Methanogens are strictly anaerobic archaea metabolising by-products of bacterial fermentation into methane by using three known metabolic pathways, i.e. the reduction of carbon dioxide, the fermentation of acetate or the dismutation of methanol or methylamines. Methanogens described in human microbiota include only Euryarchaeota, i.e. Methanobrevibacter smithii, Methanobrevibacter oralis, Methanobrevibacter arbophilus, Methanobrevibacter massiliensis, Methanomassiliicoccus luminyensis, Methanosphaera stadtmanae and Ca. Methanomethylophilus alvus and Ca. Methanomassiliicoccus intestinalis. Methanogens are emerging pathogens associated with brain and muscular abscesses. They have been implicated in dysbiosis of the oral microbiota, periodontitis and peri-implantitis. They have also been associated with dysbiosis of the digestive tract microbiota linked to metabolic disorders (anorexia, malnutrition and obesity) and with lesions of the digestive tract (colon cancer). Their detection in anaerobic pus specimens and oral and digestive tract specimens relies on microscopic examination by fluorescence in situ hybridisation, specific DNA extraction followed by polymerase chain reaction (PCR)-based amplification of the 16S rRNA and mcrA gene fragments and isolation and culture in the supporting presence of hydrogen-producing bacteria. Diagnostic identification can be performed by matrix-assisted laser desorption/ionisation time-of-flight mass spectrometry (MALDI-TOF MS) and can be further completed by genotyping through multi-spacer sequencing and, ultimately, whole genome sequencing (WGS). Ornidazole derivatives, fusidic acid and rifampicin are the compounds to be included in in vitro susceptibility testing to complete the clinical workflow. Clinical microbiology laboratories should work toward developing cheap and easy protocols for the routine detection and identification of methanogens in selected specimens in order to refine the diagnosis of infections, as well as to expand the knowledge about this group of intriguing microorganisms.

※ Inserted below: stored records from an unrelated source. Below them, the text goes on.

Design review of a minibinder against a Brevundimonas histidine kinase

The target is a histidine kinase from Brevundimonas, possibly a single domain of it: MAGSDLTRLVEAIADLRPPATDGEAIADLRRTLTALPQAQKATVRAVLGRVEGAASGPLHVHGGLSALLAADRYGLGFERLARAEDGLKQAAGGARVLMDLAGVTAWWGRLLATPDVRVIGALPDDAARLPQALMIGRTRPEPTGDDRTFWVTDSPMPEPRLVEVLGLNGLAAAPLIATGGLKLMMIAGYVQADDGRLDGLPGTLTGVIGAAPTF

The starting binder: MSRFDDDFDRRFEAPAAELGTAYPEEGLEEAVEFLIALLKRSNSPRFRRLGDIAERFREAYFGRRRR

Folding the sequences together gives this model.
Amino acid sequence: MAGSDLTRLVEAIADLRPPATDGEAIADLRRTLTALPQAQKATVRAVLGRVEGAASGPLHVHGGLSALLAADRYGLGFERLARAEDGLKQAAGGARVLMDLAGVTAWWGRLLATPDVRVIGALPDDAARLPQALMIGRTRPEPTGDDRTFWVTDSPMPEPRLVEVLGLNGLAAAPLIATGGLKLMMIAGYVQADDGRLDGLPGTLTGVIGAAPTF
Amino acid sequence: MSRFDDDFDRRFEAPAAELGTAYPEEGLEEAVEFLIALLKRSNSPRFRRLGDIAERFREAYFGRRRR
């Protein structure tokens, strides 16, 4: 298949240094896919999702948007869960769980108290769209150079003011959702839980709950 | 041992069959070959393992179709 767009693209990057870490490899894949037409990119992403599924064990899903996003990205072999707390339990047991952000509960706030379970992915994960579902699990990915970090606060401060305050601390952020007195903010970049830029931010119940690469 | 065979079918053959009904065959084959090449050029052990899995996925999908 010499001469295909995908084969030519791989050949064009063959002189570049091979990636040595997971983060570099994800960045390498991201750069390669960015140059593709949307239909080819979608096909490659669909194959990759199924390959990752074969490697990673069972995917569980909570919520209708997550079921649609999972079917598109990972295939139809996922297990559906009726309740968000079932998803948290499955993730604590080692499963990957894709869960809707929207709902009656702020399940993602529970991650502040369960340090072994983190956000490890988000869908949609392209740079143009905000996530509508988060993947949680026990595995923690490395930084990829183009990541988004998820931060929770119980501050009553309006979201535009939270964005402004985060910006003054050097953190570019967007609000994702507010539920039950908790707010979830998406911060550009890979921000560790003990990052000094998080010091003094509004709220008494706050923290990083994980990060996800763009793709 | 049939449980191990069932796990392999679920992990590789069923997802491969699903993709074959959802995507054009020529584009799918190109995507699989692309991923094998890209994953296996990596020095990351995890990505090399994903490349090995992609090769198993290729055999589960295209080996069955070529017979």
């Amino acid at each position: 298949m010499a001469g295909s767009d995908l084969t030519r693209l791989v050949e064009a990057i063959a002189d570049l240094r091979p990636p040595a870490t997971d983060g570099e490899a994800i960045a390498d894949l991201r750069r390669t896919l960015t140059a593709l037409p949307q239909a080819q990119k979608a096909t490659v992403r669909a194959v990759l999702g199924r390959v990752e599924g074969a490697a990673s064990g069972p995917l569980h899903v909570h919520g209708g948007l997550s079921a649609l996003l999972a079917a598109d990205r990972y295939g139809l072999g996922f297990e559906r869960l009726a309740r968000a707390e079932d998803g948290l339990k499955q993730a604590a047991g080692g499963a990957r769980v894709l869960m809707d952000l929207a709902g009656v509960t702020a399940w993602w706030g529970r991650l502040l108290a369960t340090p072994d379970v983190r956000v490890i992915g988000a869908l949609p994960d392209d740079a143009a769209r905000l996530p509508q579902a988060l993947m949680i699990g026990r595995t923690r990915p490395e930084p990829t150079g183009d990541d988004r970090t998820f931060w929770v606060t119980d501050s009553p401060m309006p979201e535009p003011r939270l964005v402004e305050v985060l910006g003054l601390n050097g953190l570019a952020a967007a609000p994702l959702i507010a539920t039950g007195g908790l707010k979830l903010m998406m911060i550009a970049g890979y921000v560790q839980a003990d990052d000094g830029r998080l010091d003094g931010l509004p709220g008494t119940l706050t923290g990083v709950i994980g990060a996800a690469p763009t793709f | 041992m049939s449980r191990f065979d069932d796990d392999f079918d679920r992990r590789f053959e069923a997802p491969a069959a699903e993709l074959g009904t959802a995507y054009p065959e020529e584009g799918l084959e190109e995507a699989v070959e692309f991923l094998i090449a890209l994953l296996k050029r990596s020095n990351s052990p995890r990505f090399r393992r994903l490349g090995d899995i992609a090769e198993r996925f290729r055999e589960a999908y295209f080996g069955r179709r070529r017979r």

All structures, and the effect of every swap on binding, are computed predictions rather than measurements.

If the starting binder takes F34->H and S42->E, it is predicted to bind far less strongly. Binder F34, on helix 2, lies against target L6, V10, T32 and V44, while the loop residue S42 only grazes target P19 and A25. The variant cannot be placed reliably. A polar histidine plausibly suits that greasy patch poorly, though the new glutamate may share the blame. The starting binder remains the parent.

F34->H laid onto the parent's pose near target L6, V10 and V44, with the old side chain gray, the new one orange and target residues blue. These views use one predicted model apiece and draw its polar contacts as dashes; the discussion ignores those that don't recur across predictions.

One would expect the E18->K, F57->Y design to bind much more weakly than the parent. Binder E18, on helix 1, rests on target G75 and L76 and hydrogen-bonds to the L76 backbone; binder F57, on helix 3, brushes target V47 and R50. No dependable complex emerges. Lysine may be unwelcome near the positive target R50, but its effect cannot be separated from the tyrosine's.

Tobacco-smoking-related prevalence of methanogens in the oral fluid microbiota.

The oral fluid microbiome comprises an important bacterial diversity, yet the presence of archaea has not been reported so far. In order to quest for the presence of methanogenic archaea (methanogens) in oral fluid, we used a polyphasic approach including PCR-sequencing detection, microscopic observation by fluorescence in-situ hybridization, isolation and culture, molecular identification and genotyping of methanogens in 200 oral fluid specimens. In the presence of negative controls, 64/200 (32%) prospectively analysed oral fluid specimens were PCR-positive for methanogens, all identified as Methanobrevibacter oralis by sequencing. Further, fluorescence in-situ hybridization detected methanogens in 19/48 (39.6%) investigated specimens; with morphology suggesting M. oralis in 10 cases and co-infecting Methanobrevibacter smithii in nine cases. M. oralis was cultured from 46/64 (71.8%) PCR-positive specimens and none of PCR-negative specimens; and one M. smithii isolate was co-cultured with M. oralis in one specimen. Multispacer Sequence Typing found one M. oralis genotype per specimen and a total of five different genotypes with 19/46 (41%) of isolates all belonging to spacer-type four. Statistical analyses showed a significant correlation between the PCR-detection of methanogens in oral fluid and tobacco smoking. These data indicate that M. oralis and M. smithii are oral fluid-borne methanogens in tobacco smokers. Both methanogens could be transmitted during intimate contacts such as mother-to-child contacts and kissing.